### How to complete this task:
In the records below, begin at the line containing "# Recognising a" and end at the line containing "A site that"; quote every line in that span exactly, including both boundary lines, and no others.

Records drawn from a dataset:
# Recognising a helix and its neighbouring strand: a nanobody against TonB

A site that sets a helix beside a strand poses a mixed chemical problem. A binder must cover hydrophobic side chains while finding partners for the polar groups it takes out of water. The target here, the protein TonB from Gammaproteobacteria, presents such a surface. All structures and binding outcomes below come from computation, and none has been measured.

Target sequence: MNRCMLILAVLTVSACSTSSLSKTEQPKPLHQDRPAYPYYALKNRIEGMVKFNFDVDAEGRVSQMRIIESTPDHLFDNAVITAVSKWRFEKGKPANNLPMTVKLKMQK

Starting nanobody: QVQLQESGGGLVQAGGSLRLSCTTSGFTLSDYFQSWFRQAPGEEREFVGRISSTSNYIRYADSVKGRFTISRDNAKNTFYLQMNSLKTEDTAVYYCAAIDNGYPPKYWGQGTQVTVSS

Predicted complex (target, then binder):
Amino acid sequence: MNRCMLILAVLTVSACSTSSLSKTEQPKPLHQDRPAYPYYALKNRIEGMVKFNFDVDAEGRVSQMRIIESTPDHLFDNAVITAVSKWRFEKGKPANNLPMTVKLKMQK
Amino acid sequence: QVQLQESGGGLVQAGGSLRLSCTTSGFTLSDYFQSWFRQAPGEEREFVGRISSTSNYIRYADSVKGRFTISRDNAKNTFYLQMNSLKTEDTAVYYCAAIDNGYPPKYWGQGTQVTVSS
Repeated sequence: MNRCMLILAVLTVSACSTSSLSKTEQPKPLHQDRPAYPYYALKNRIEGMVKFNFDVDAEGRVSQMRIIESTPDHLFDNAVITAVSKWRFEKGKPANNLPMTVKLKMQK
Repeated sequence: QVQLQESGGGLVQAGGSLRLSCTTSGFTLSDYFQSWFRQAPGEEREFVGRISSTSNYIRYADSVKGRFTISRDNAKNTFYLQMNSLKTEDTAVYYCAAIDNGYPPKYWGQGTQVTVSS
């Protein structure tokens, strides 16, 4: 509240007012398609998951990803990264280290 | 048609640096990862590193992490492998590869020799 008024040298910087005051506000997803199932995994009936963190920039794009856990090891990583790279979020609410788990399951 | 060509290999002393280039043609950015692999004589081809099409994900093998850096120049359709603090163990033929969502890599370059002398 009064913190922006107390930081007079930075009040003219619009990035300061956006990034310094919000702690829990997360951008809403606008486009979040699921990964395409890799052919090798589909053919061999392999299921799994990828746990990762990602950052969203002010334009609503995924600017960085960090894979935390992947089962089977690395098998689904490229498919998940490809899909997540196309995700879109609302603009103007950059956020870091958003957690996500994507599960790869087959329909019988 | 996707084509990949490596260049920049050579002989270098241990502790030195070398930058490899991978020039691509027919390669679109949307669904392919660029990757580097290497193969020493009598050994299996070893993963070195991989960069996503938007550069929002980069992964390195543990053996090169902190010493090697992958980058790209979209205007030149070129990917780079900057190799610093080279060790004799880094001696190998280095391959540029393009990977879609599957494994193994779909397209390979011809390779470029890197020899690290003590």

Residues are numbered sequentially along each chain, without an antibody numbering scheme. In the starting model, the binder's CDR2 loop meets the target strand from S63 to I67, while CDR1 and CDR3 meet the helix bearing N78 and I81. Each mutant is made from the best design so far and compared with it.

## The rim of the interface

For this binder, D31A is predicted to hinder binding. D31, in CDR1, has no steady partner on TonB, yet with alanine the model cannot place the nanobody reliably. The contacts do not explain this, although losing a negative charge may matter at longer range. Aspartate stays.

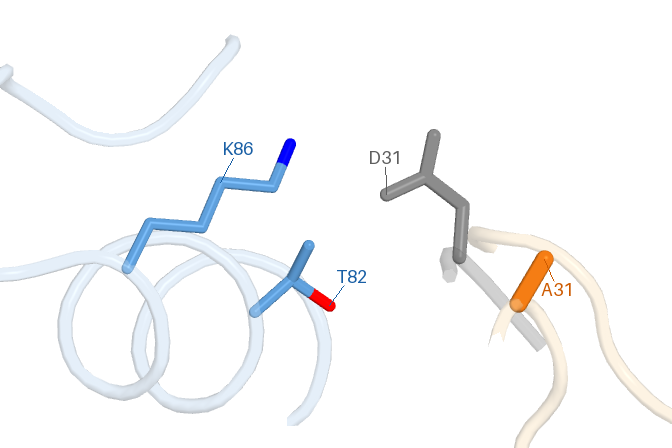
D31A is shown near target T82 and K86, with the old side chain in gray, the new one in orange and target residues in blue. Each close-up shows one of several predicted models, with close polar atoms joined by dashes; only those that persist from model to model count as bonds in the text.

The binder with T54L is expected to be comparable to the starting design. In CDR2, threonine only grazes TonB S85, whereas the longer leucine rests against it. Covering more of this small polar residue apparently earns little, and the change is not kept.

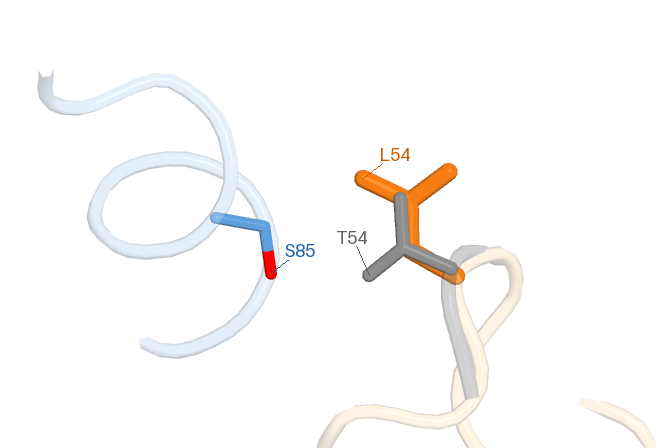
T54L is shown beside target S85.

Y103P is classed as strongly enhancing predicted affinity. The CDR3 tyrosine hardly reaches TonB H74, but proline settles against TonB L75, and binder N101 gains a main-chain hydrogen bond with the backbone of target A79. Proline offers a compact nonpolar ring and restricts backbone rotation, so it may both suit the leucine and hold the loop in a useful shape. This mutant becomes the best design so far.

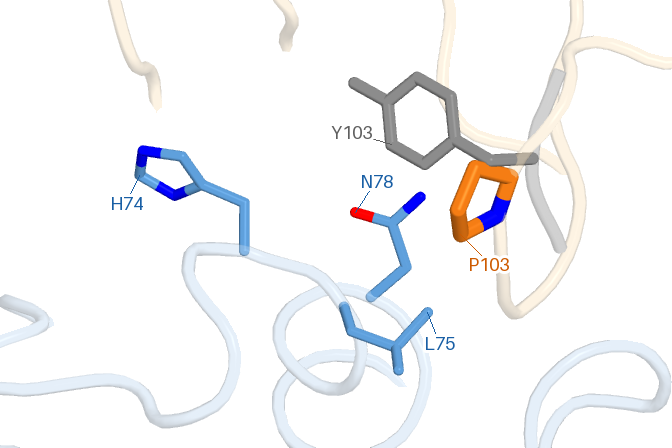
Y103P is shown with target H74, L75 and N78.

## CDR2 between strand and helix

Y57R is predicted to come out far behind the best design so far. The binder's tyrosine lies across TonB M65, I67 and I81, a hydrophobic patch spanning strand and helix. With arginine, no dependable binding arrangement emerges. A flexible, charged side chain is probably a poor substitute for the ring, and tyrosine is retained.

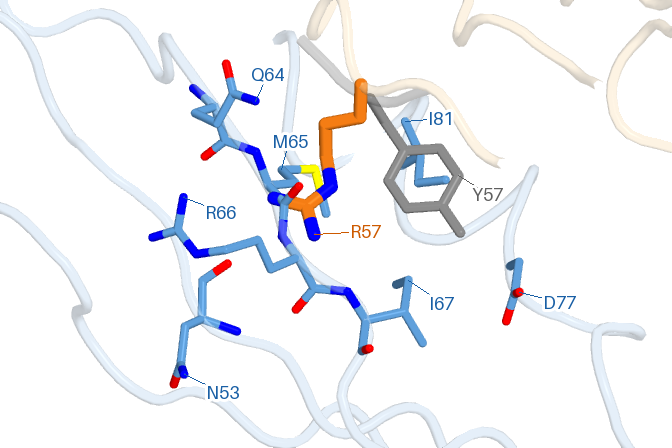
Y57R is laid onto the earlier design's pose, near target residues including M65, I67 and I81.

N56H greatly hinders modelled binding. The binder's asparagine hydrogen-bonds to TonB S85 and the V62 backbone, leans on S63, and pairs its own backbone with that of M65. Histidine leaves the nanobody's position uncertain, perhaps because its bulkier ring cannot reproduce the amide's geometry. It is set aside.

---

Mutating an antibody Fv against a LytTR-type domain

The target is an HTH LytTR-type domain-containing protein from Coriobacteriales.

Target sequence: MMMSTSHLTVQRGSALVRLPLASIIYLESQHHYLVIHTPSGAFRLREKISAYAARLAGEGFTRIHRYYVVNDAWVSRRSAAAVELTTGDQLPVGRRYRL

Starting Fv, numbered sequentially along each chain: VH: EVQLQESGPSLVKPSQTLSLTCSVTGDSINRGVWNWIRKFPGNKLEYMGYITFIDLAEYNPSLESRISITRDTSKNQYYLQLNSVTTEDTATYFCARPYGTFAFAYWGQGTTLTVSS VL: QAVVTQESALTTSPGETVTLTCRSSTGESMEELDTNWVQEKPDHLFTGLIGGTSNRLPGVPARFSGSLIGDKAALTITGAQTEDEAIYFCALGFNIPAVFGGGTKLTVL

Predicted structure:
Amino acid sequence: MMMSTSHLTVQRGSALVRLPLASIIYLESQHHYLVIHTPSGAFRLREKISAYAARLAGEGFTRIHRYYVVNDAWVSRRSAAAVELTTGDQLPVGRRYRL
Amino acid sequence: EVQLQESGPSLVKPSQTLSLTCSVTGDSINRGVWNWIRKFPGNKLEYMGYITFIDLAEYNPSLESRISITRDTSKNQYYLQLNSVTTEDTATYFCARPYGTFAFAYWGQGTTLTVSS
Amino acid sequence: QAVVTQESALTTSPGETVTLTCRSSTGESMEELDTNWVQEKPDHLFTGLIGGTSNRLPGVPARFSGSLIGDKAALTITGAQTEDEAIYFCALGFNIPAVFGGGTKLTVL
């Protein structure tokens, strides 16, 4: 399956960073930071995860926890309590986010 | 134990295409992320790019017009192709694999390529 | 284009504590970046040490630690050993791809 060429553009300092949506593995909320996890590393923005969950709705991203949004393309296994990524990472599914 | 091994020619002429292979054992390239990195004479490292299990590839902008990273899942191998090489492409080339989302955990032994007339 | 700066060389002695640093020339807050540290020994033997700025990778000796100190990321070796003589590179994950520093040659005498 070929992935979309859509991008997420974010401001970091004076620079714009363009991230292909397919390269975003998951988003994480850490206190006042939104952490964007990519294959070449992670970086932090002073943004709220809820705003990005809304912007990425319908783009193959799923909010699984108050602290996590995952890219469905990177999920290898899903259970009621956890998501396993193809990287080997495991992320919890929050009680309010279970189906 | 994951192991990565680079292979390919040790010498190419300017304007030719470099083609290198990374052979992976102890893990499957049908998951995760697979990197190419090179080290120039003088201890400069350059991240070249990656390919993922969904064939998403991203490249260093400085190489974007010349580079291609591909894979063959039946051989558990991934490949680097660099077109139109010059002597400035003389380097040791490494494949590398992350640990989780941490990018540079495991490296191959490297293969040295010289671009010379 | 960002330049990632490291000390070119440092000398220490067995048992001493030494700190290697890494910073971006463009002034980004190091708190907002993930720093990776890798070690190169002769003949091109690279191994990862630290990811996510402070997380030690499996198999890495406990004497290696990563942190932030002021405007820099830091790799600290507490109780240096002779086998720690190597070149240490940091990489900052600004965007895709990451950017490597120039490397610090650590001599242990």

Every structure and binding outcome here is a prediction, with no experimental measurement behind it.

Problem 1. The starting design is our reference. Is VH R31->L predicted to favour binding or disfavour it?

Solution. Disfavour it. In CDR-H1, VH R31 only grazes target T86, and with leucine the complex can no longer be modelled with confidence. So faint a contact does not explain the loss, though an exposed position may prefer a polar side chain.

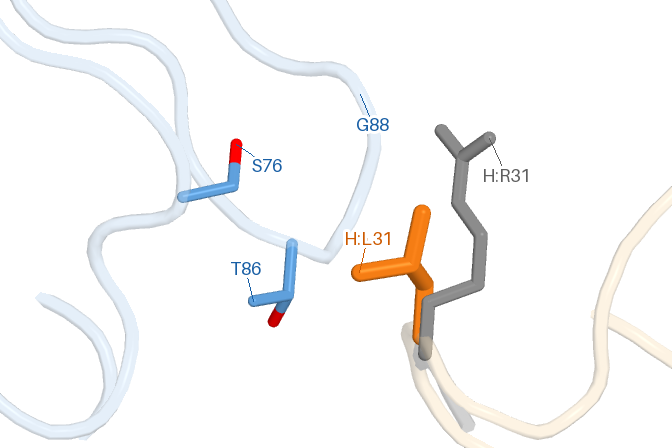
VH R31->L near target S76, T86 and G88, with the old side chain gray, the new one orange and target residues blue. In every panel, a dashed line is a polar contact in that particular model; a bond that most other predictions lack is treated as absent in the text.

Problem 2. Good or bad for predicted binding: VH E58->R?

### Exercise result:
# Recognising a helix and its neighbouring strand: a nanobody against TonB

A site that sets a helix beside a strand poses a mixed chemical problem. A binder must cover hydrophobic side chains while finding partners for the polar groups it takes out of water. The target here, the protein TonB from Gammaproteobacteria, presents such a surface. All structures and binding outcomes below come from computation, and none has been measured.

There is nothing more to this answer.